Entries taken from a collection
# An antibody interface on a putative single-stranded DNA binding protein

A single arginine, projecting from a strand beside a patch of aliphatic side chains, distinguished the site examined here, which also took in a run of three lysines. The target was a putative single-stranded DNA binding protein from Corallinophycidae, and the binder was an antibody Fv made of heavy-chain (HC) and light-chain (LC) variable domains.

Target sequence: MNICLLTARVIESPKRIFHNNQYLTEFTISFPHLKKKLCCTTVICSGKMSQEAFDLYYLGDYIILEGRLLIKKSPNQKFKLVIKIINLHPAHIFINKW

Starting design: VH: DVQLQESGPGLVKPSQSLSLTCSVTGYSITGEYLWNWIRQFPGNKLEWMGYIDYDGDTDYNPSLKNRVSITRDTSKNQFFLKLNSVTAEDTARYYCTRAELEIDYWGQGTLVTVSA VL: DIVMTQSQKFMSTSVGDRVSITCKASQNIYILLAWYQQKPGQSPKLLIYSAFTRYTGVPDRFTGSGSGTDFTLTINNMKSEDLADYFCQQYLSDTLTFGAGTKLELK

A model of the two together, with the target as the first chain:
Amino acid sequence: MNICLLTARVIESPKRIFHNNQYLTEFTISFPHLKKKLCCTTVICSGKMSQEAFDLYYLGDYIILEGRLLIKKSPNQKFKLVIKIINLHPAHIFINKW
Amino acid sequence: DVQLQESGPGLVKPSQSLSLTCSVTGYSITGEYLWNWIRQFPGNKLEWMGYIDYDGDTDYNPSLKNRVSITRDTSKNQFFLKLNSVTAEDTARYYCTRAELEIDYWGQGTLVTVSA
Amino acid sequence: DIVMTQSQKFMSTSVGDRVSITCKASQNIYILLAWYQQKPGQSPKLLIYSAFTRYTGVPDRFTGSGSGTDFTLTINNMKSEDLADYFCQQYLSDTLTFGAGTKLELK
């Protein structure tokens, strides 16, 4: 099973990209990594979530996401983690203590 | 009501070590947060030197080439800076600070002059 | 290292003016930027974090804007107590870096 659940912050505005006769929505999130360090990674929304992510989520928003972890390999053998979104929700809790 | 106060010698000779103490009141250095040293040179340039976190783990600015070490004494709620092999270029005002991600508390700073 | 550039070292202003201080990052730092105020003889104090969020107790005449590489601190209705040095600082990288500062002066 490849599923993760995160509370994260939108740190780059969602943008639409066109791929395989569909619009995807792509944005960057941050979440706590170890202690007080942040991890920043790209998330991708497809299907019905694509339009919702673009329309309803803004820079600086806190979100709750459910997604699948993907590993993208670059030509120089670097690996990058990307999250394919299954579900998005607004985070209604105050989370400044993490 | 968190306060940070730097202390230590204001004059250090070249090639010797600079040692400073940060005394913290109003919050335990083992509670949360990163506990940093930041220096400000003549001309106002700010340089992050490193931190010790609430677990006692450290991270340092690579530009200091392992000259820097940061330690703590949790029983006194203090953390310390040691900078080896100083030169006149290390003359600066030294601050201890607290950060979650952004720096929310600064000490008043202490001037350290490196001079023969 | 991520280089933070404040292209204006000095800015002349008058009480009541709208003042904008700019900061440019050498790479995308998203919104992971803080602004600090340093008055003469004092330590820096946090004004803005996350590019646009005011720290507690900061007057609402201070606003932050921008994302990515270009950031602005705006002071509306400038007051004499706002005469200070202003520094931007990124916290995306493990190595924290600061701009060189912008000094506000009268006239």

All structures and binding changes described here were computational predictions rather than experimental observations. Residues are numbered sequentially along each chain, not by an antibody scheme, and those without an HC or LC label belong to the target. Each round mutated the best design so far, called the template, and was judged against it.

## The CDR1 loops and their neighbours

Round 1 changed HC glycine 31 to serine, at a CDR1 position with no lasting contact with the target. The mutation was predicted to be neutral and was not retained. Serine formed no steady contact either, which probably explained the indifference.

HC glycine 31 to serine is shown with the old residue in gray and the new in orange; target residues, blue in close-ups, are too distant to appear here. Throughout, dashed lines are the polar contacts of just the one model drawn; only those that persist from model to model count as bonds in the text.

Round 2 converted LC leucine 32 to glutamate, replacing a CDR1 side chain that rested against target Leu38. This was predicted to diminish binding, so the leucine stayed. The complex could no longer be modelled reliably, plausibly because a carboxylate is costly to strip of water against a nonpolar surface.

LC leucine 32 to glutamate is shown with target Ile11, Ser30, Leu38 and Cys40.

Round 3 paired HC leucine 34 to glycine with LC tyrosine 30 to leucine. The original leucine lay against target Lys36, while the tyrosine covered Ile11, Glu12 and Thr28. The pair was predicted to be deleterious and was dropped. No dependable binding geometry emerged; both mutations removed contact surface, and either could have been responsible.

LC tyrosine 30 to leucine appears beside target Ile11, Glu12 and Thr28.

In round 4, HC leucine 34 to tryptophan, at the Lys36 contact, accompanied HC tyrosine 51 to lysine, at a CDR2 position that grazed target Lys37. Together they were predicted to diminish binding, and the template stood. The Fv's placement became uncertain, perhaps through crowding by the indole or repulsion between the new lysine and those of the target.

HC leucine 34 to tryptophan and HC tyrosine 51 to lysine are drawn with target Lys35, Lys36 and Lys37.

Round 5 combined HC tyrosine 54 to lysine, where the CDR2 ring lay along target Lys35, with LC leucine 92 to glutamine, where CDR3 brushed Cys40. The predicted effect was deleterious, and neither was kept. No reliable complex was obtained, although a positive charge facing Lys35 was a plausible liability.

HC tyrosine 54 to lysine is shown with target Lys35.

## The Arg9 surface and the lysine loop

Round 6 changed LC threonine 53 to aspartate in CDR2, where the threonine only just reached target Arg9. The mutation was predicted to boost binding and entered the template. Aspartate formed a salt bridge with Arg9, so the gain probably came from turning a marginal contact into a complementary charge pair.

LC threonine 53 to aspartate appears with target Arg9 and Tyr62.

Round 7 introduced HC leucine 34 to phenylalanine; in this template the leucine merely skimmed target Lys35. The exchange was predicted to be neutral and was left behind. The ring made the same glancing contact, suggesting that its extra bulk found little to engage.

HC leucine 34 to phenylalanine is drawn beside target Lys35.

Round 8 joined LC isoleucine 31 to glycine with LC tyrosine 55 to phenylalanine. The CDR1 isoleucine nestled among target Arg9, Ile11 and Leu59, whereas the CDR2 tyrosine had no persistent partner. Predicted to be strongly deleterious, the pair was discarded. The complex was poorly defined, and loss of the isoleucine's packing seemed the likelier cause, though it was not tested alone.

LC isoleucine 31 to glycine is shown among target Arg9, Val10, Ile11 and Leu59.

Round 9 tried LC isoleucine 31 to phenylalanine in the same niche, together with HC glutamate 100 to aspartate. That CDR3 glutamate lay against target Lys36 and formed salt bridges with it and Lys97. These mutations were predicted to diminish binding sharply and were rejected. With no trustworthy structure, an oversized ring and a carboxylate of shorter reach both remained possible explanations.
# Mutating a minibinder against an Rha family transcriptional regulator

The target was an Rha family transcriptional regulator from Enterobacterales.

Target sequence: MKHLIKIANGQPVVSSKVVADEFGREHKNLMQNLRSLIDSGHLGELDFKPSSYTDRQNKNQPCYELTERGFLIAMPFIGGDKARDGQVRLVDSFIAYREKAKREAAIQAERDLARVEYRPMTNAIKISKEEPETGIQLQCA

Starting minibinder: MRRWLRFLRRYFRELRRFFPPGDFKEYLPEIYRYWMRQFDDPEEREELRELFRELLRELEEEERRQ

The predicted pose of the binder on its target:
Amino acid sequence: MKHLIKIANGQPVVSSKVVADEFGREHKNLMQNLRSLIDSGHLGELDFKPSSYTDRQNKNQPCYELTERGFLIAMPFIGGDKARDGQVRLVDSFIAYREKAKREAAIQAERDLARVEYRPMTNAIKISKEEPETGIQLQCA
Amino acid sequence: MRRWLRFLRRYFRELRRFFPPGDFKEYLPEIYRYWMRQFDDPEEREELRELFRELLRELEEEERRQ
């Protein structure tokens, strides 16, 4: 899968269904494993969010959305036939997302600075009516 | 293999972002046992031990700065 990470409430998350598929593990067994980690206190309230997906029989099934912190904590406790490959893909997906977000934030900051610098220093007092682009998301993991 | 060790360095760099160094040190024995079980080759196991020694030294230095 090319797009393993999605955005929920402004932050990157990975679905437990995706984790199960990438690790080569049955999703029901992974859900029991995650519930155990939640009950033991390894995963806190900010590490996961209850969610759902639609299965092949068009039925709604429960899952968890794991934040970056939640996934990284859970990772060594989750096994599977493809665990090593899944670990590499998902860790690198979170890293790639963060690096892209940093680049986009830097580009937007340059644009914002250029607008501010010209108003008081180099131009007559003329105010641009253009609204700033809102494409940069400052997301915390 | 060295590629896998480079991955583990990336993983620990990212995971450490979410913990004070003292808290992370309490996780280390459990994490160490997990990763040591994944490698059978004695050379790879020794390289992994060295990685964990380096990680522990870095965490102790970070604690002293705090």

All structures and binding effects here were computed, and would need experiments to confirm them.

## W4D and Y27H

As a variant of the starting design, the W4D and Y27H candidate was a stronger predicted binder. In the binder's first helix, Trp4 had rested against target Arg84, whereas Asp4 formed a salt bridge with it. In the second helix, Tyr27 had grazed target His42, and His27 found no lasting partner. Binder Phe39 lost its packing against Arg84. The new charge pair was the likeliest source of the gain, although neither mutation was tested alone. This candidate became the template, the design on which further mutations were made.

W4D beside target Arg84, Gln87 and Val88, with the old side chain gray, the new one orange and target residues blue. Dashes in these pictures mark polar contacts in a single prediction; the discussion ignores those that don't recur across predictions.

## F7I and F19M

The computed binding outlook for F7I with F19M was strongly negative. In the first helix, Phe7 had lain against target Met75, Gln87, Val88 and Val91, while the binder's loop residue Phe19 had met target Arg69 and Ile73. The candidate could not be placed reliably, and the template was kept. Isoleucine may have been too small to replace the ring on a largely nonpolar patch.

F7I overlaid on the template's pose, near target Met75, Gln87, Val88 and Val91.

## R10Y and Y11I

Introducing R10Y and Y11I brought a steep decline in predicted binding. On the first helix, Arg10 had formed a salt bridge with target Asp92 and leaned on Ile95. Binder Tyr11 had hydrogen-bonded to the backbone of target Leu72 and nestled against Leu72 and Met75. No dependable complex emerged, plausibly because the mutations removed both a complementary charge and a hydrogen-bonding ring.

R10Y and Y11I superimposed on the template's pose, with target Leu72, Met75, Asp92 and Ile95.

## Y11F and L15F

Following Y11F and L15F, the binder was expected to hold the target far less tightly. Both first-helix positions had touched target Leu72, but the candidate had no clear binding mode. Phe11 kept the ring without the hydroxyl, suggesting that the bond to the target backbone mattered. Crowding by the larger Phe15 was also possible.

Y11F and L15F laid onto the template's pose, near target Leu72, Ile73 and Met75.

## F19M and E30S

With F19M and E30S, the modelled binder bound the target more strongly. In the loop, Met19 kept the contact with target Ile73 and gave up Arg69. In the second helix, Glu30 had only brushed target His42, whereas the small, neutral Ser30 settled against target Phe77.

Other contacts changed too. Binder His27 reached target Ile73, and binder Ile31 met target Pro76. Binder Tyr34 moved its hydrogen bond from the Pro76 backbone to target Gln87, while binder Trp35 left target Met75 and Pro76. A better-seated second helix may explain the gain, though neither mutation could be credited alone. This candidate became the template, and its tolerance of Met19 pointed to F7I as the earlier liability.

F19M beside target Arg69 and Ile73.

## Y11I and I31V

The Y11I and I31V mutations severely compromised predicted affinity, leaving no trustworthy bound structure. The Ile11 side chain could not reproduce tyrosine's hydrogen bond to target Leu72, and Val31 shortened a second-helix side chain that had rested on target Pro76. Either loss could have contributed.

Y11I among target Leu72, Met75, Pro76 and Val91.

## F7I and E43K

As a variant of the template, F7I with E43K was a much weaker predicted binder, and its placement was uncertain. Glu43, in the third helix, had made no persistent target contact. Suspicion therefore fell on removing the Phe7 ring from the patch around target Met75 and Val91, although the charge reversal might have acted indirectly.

◆ TASK INSTRUCTIONS: Report every line above that has the string "have" in it.

◆ ANSWER TO THE EXERCISE:
Round 3 paired HC leucine 34 to glycine with LC tyrosine 30 to leucine. The original leucine lay against target Lys36, while the tyrosine covered Ile11, Glu12 and Thr28. The pair was predicted to be deleterious and was dropped. No dependable binding geometry emerged; both mutations removed contact surface, and either could have been responsible.
The computed binding outlook for F7I with F19M was strongly negative. In the first helix, Phe7 had lain against target Met75, Gln87, Val88 and Val91, while the binder's loop residue Phe19 had met target Arg69 and Ile73. The candidate could not be placed reliably, and the template was kept. Isoleucine may have been too small to replace the ring on a largely nonpolar patch.
The Y11I and I31V mutations severely compromised predicted affinity, leaving no trustworthy bound structure. The Ile11 side chain could not reproduce tyrosine's hydrogen bond to target Leu72, and Val31 shortened a second-helix side chain that had rested on target Pro76. Either loss could have contributed.
As a variant of the template, F7I with E43K was a much weaker predicted binder, and its placement was uncertain. Glu43, in the third helix, had made no persistent target contact. Suspicion therefore fell on removing the Phe7 ring from the patch around target Met75 and Val91, although the charge reversal might have acted indirectly.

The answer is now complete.